As compared to my Hidden Gems, my judgment of A, B or C did not correlate as strongly to overall returns, and, as a group, the returns were lower. But the returns of the group of companies, overall, modestly out-performed the markets.
Company |
Return |
| Group A |
18.5% |
| Group B |
9.2% |
| Group C |
20.2% |
| All Groups |
15.6% |
| Dow Jones Average |
13.2% |
| S&P 500 |
11.6% |
I passed on most of these companies because many of them were technology companies (PMCS, MRVL, OPWV, OVTI) or were related to housing (EXP). I dislike technology companies because unless I happen to know a particular technology really well, I feel I am just guessing when I invest. I hate that. Even when I play blackjack in Vegas, I feel the need to do my best to track the cards even though I cannot really count, just because I hate that feeling of putting money down blindly, hoping for good luck. I don't mind modestly informed calculated risks, but hate feeling that I am guessing.

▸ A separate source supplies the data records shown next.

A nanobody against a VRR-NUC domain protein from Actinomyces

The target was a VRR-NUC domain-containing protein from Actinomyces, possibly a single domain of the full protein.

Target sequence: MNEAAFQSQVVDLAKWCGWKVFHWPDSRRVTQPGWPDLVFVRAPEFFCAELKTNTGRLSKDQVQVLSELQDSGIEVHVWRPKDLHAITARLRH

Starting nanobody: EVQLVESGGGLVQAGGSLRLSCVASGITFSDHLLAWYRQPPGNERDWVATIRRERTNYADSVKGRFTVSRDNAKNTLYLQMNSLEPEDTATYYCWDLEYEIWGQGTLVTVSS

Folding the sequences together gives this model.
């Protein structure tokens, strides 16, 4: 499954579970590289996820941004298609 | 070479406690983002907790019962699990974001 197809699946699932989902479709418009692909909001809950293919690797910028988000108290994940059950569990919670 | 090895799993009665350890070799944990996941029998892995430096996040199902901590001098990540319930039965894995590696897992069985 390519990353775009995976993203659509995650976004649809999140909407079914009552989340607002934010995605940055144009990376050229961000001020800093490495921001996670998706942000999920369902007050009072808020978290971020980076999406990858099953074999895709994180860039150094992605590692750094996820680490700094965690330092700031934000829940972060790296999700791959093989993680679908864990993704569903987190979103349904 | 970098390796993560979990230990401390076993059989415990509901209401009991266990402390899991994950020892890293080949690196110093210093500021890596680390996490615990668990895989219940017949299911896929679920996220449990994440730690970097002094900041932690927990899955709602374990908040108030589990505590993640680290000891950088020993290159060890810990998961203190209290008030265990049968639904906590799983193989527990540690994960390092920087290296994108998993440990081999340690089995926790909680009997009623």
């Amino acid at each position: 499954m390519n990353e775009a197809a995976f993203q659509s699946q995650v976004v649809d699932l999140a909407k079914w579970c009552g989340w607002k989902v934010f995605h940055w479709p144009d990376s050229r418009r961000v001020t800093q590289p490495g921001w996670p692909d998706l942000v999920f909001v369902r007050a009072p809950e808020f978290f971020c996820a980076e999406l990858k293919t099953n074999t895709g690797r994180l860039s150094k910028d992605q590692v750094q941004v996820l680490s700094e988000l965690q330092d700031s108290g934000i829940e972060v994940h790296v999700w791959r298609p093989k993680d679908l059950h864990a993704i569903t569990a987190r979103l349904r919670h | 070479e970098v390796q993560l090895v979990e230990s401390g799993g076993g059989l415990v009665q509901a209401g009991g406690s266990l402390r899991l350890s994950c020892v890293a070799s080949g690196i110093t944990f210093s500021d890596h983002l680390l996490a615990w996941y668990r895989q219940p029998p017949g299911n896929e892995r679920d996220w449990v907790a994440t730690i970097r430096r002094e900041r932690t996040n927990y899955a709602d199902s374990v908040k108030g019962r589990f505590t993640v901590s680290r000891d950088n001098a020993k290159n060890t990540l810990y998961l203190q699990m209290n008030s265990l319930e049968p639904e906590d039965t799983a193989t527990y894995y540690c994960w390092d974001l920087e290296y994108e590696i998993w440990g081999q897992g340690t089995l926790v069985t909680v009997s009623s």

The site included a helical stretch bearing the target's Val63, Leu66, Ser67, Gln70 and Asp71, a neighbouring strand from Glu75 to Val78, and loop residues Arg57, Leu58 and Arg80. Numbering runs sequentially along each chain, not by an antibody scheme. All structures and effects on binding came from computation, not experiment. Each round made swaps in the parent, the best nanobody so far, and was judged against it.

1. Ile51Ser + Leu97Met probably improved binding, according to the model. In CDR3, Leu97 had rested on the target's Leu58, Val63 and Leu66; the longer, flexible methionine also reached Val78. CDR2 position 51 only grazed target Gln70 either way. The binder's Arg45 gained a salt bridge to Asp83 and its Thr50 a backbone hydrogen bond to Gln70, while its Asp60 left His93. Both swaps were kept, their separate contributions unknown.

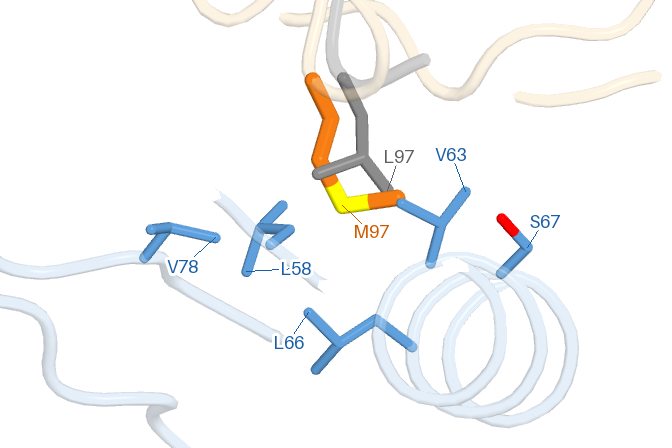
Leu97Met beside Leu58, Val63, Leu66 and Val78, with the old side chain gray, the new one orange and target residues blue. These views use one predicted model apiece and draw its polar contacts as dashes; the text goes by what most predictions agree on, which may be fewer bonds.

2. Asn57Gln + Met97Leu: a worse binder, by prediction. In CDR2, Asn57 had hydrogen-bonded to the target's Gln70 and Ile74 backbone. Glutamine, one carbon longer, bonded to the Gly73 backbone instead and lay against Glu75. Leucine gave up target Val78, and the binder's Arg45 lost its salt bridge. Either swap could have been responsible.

TOMO is a Chinese internet company. Getting a genuine understanding of that company's position in a market I know virtually next to nothing about seemed like a real stretch. PAR Pharmaceuticals and Plantronics had the most promise to me, but, sadly, I do not remember what held me back on those. Mainly time, as I tried to go much deeper than I normally do in researching the companies, but, given that my methodology pulls up companies across industries, that was slow going.
Group A Detail:
Date |
Company |
Ticker |
Bought |
Current |
Return |
Oct-06 |
OmniVision |
OVTI |
15.09 |
16.07 |
6.5% |
Oct-06 |
Plantronics |
PLT |
18.25 |
23.8 |
30.4% |
|
Group A |
|
|
|
18.5% |
As mentioned above, I read about OVTI, but felt well out of my depth assessing whether their particular technology was going to rebound. Plantronics, the maker of cellphone accessories seemed promising. I am not sure what held me back from doing the additional work needed to make an assessment, but this process is getting me to trust my methods better.
Group B Detail:
Date |
Company |
Ticker |
Bought |
Current |
Return |
Oct-06 |
TOM Online |
TOMO |
12.09 |
14.07 |
16.4% |
Oct-06 |
PMC Sierra |
PMCS |
6.66 |
7.5 |
12.6% |
Oct-06 |
Marvell Technology |
MRVL |
17.3 |
17.05 |
-1.4% |
|
Group B |
|
|
|
9.2% |
As mentioned above, two technology companies and a Chinese internet company did not give me confidence that I would be able to make a reasonably informed assessment of their rebound potential.
Group C Detail:
Date |
Company |
Ticker |
Bought |
Current |
Return |
Oct-06 |
PAR Pharmaceuticals |
PRX |
18.85 |
29.07 |
54.2% |
Oct-06 |
OpenWave |
OPWV |
9.96 |
6.88 |
-30.9% |
Oct-06 |
Eagle Materials |
EXP |
34.94 |
47.98 |
37.3% |
|
Group C |
|
|
|
20.2% |
I mentioned my hesitations about Openwave (technology) and Eagle (housing related). PAR was interesting to me on the initial reads of analyst reports, but, again, had trouble getting through all the research I wanted to do for all these companies.
In final summary, this approach still holds some promise, but will take more effort to disentangle the good from the bad.